> [Work to be completed]
Set out exactly every line of the entries below, starting at the line that holds "# Side-chain replacements" and stopping after the line that holds "The binder covers".

> [Data for processing]
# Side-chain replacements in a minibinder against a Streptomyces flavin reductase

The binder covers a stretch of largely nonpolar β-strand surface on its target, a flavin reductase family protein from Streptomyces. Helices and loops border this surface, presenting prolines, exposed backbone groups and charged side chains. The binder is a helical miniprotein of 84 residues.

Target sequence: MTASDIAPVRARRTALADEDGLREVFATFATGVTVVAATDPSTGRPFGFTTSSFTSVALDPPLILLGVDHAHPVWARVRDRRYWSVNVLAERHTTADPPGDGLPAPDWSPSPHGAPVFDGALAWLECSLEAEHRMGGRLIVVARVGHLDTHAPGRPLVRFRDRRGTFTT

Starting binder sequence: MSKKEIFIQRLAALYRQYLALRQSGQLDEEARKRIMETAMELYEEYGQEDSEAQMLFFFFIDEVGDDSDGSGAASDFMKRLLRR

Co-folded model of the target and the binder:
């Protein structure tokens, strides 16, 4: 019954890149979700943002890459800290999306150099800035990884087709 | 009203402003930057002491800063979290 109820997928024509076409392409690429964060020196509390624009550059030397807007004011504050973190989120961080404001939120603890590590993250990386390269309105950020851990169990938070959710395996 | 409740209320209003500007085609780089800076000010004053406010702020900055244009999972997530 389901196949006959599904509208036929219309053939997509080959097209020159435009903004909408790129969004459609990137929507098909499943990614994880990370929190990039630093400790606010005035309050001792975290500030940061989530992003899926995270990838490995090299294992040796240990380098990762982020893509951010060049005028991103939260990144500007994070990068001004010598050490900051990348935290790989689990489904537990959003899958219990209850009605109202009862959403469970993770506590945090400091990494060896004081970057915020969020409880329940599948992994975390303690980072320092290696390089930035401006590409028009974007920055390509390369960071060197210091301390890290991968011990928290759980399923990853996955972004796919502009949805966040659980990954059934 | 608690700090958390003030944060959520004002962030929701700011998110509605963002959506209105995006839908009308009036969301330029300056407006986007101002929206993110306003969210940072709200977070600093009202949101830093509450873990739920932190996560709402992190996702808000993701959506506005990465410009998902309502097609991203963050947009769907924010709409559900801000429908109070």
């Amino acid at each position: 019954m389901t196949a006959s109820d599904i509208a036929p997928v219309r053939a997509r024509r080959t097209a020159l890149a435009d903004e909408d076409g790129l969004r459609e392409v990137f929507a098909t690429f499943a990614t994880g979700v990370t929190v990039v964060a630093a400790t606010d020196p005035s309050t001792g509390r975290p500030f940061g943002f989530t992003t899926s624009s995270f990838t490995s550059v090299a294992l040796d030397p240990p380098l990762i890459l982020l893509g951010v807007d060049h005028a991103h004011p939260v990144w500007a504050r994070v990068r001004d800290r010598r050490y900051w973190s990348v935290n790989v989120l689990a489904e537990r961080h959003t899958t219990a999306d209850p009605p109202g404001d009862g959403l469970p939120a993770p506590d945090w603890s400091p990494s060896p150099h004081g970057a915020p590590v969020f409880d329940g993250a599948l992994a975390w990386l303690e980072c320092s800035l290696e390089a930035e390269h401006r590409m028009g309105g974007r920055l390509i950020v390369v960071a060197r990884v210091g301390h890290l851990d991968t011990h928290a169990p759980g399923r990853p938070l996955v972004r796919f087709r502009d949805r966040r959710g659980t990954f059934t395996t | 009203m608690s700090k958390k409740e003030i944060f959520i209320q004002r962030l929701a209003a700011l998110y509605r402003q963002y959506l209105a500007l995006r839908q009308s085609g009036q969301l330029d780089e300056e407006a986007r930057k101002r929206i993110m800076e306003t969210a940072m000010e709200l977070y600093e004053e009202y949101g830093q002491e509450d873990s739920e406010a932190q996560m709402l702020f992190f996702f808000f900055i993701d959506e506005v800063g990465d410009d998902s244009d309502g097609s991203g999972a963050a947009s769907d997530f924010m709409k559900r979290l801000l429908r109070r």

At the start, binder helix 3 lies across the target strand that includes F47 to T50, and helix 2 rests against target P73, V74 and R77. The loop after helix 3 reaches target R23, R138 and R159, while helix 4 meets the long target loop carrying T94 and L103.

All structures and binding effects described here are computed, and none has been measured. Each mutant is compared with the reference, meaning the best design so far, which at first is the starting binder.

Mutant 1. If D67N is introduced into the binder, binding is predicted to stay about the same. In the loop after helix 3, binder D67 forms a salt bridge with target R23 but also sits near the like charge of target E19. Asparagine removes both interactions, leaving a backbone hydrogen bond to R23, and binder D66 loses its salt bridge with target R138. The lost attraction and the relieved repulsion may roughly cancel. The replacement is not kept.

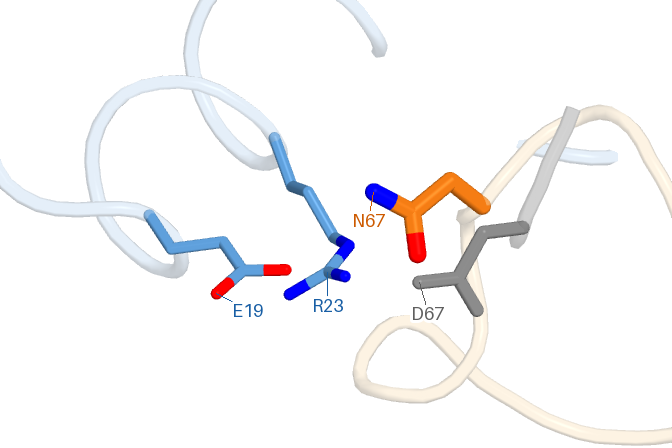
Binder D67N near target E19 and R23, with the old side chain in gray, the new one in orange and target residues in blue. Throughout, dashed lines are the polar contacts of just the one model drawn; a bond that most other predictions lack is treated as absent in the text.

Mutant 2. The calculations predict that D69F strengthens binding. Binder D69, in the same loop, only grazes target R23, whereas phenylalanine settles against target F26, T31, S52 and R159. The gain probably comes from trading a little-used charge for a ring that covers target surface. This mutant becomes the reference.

==

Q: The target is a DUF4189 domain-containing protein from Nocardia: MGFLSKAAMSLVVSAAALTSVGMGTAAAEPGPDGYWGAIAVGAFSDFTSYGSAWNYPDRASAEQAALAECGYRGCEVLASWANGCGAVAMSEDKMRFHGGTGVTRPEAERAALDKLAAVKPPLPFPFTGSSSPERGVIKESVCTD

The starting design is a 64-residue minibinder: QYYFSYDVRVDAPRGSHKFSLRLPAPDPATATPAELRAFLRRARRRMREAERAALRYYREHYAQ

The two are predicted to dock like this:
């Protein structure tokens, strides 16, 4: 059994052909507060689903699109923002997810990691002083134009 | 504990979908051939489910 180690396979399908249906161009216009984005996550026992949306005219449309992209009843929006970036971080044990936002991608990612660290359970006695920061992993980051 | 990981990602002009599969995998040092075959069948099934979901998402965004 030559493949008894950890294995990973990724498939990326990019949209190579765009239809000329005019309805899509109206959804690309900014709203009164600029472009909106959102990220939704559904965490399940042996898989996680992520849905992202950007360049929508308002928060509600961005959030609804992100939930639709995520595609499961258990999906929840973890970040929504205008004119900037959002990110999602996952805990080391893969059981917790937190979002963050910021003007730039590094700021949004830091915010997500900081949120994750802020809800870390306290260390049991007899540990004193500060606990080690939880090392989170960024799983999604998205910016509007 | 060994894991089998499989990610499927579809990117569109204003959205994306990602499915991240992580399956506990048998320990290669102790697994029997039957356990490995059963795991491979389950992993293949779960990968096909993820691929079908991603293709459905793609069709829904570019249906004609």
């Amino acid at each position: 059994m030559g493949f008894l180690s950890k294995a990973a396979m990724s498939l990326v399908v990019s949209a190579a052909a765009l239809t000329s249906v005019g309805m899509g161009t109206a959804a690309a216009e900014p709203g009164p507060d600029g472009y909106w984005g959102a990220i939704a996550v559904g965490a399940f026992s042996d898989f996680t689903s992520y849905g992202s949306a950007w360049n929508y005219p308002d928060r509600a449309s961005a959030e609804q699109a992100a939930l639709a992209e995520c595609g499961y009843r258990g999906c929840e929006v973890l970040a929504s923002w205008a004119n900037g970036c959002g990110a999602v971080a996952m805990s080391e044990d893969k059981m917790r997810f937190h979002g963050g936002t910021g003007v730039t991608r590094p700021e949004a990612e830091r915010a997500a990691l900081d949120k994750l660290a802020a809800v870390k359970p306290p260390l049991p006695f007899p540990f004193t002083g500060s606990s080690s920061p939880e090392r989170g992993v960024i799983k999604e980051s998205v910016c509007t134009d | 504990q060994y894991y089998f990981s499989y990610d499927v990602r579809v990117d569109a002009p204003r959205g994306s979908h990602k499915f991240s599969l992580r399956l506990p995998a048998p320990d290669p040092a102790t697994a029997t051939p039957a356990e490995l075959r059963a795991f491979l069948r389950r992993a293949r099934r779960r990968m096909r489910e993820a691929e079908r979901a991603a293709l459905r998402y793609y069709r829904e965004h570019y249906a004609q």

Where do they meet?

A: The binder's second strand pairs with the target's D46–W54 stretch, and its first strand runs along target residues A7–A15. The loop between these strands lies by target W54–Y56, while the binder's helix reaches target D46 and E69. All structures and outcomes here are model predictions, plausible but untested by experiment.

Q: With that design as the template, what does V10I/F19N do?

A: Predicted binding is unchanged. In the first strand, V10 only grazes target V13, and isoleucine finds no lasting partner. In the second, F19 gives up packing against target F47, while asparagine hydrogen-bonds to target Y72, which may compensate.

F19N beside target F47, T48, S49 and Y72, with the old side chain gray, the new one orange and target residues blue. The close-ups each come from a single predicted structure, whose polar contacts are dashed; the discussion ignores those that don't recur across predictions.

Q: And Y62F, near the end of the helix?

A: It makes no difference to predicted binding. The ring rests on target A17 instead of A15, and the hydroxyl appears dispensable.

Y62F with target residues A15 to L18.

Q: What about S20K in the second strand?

--

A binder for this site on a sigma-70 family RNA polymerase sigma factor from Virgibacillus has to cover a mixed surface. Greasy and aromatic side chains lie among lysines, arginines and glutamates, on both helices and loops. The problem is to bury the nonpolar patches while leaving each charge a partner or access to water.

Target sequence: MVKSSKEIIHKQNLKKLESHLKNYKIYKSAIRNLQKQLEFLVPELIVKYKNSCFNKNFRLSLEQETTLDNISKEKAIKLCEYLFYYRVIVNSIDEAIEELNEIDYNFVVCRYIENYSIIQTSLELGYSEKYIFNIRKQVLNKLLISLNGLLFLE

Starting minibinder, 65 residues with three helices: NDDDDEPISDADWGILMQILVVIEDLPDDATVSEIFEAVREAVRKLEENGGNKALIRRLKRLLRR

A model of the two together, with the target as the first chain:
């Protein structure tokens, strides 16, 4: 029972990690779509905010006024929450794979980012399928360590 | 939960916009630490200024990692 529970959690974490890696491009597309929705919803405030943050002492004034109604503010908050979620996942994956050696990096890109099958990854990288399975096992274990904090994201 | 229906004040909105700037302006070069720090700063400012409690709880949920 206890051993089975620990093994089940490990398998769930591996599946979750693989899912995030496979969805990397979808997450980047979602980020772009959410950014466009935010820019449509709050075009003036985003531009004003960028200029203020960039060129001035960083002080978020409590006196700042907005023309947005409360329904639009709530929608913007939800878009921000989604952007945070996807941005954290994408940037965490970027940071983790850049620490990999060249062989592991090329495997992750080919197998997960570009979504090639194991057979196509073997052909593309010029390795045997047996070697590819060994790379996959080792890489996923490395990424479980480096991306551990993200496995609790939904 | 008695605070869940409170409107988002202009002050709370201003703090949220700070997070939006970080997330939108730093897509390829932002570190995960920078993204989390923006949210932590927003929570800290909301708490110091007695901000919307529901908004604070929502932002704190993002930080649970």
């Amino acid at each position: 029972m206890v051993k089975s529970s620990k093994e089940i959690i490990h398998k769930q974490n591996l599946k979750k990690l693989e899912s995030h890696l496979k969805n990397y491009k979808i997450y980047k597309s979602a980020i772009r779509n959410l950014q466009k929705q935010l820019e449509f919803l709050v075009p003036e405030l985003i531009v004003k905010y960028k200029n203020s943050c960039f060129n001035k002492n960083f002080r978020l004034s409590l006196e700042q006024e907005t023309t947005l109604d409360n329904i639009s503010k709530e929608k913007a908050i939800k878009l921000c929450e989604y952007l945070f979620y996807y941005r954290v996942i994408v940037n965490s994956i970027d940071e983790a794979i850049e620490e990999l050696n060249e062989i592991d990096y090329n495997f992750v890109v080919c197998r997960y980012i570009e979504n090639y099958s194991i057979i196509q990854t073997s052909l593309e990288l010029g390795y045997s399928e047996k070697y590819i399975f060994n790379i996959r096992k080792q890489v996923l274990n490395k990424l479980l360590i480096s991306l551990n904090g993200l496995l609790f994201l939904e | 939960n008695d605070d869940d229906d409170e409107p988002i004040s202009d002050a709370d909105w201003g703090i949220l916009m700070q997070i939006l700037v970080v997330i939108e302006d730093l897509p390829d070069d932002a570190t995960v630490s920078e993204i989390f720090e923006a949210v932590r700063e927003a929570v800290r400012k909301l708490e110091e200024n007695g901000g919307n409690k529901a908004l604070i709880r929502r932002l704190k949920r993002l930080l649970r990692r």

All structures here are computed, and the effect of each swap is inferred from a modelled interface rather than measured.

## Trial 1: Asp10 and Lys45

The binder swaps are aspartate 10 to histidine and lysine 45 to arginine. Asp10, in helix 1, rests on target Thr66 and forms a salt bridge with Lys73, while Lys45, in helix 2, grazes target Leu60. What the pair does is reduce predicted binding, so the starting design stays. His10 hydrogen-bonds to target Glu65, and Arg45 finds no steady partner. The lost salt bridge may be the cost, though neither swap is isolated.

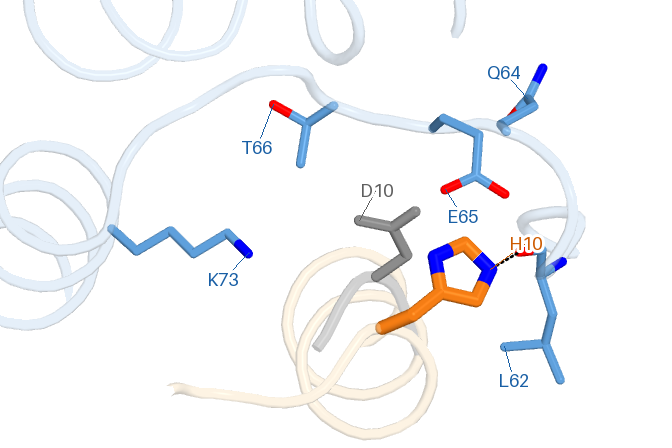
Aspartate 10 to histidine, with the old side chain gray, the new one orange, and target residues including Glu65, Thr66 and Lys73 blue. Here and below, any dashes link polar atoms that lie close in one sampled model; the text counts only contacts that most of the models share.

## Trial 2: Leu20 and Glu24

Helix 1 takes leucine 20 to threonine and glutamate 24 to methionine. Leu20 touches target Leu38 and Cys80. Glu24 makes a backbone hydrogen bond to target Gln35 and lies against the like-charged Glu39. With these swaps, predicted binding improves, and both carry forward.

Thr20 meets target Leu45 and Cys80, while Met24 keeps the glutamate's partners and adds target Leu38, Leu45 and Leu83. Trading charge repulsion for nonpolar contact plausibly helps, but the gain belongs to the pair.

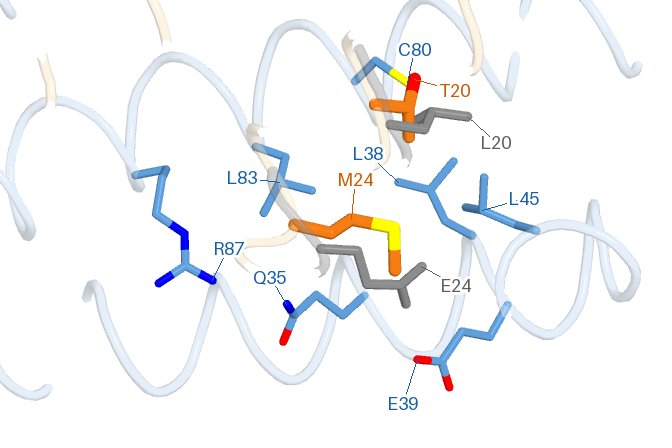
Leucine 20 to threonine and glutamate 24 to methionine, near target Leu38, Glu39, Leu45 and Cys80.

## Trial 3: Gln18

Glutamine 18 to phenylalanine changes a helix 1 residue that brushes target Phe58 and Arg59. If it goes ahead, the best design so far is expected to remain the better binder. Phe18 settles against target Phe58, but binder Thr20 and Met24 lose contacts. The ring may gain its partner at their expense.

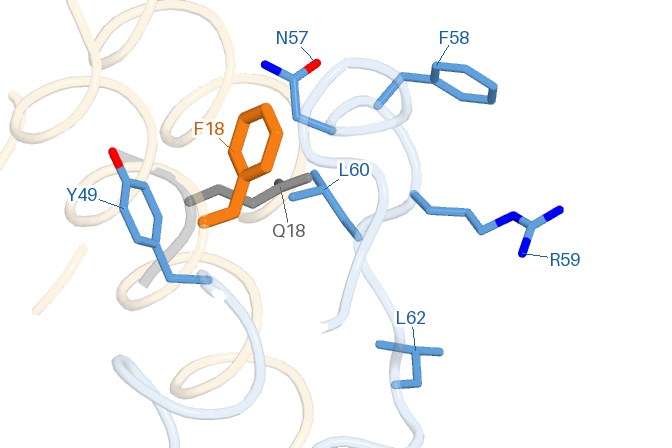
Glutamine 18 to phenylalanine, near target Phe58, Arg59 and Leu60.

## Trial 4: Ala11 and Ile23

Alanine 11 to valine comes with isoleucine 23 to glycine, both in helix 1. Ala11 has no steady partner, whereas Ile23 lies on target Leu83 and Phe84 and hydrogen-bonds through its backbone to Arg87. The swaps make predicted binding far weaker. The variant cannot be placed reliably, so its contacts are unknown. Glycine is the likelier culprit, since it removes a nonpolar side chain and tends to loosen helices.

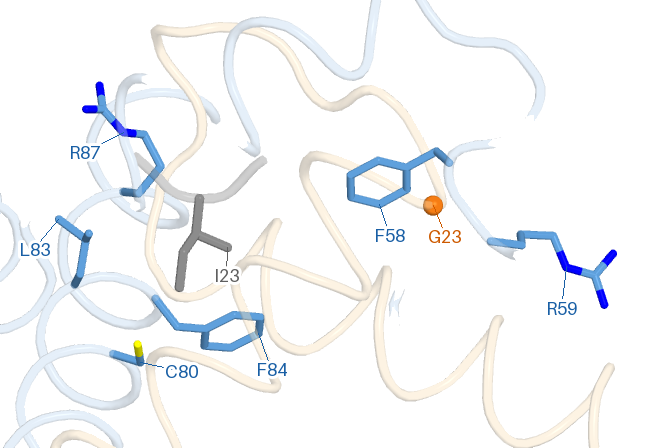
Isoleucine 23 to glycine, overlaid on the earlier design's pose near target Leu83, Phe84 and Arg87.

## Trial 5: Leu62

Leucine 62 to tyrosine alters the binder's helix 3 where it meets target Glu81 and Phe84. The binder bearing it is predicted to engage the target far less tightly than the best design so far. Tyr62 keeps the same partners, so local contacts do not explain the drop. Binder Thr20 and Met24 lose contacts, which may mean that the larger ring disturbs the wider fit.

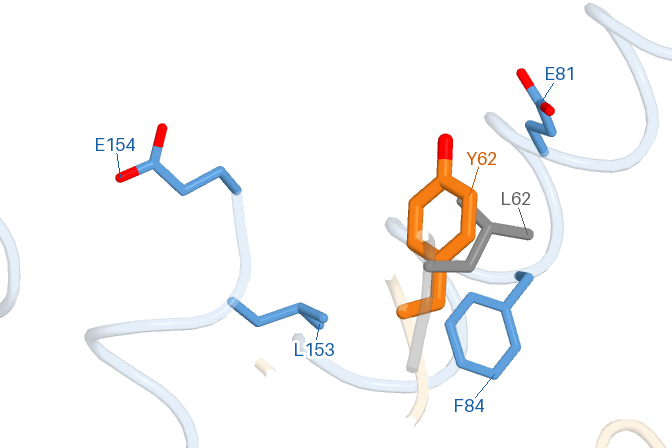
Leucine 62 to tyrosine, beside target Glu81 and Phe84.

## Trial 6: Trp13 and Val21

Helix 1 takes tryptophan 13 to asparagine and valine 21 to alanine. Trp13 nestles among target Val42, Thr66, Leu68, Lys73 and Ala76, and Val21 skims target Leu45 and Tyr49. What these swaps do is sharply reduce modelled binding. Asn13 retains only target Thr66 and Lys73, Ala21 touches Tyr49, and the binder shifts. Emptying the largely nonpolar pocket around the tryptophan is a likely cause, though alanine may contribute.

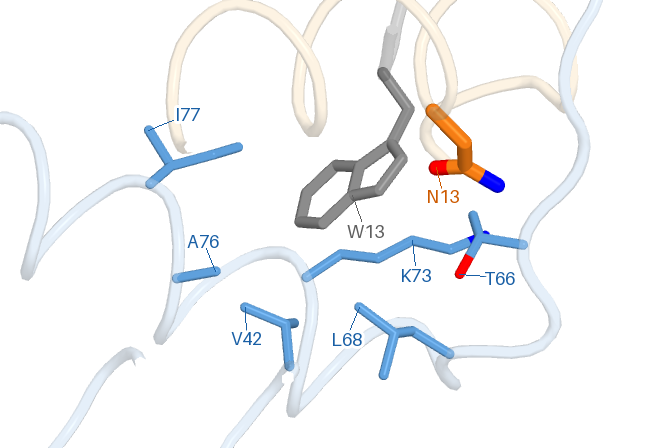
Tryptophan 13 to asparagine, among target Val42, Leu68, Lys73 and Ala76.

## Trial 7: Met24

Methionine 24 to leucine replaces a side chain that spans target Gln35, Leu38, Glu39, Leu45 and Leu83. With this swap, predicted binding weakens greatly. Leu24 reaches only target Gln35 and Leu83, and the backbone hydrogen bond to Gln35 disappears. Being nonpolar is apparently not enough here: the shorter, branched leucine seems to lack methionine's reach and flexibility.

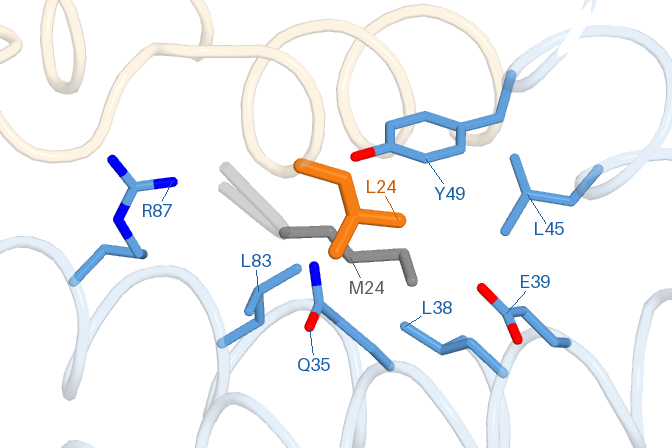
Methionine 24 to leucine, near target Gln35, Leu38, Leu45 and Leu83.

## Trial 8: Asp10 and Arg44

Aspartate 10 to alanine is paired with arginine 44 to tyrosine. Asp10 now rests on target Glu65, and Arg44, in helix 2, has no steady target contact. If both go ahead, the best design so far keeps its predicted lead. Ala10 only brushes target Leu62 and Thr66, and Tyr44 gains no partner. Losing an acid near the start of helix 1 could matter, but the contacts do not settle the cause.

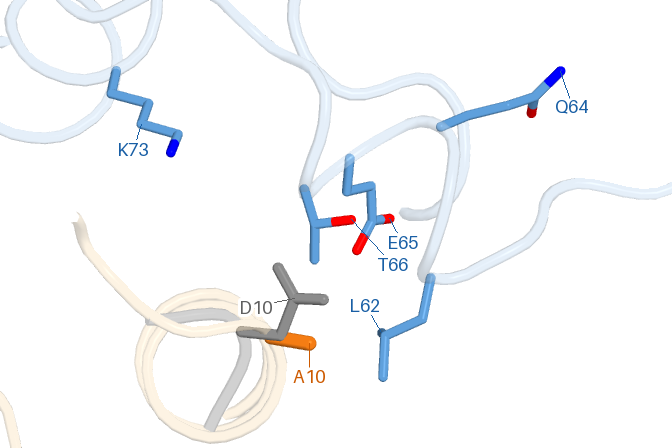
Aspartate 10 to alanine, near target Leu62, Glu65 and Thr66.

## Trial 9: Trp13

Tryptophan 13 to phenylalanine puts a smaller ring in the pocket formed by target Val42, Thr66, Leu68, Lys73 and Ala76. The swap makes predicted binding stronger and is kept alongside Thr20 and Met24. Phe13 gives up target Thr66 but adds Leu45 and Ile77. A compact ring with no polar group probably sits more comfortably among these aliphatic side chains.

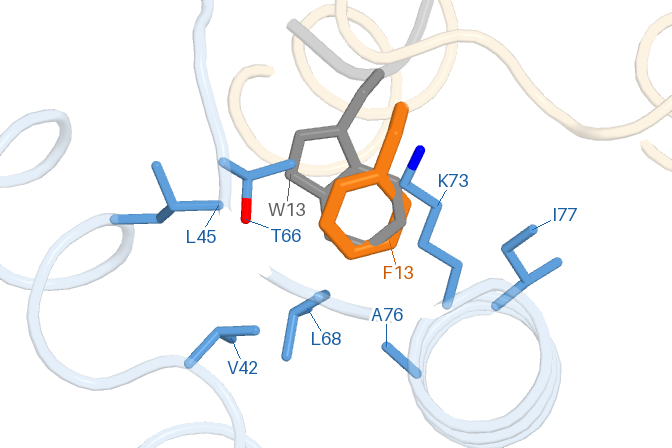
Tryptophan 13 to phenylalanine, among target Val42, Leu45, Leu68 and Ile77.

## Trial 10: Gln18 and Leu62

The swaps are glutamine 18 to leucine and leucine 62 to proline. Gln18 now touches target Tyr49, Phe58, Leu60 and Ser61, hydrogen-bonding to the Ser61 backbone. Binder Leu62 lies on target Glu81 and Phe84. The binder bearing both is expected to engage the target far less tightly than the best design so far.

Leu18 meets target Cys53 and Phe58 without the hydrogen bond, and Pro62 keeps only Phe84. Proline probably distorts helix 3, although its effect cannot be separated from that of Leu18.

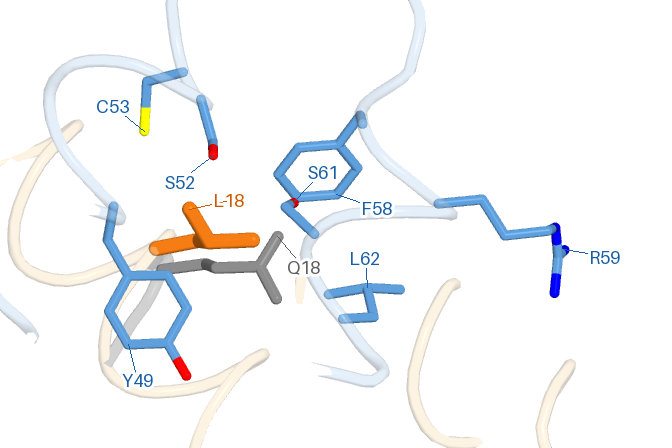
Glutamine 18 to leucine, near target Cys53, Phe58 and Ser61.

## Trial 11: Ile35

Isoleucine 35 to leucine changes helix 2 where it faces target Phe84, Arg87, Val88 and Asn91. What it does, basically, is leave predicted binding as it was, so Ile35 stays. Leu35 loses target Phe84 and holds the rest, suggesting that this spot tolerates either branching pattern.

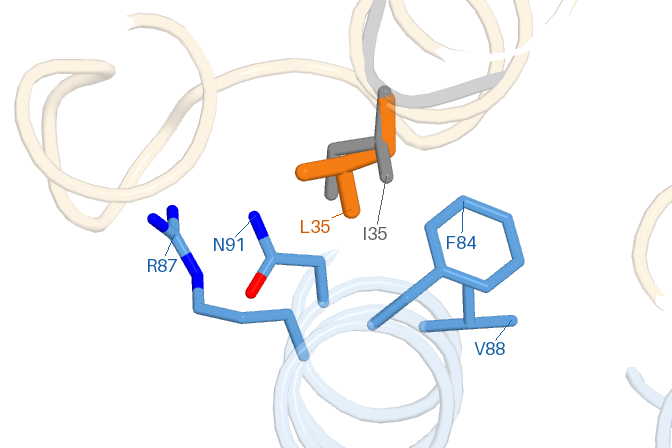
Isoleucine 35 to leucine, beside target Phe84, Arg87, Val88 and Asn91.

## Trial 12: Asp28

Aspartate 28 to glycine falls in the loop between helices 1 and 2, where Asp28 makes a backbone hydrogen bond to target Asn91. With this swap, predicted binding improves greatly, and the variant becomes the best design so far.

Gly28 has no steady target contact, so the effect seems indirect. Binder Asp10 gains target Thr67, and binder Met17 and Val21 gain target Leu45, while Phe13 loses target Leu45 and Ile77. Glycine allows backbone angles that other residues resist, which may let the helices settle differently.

> [Exercise solution]
# Side-chain replacements in a minibinder against a Streptomyces flavin reductase

The binder covers a stretch of largely nonpolar β-strand surface on its target, a flavin reductase family protein from Streptomyces. Helices and loops border this surface, presenting prolines, exposed backbone groups and charged side chains. The binder is a helical miniprotein of 84 residues.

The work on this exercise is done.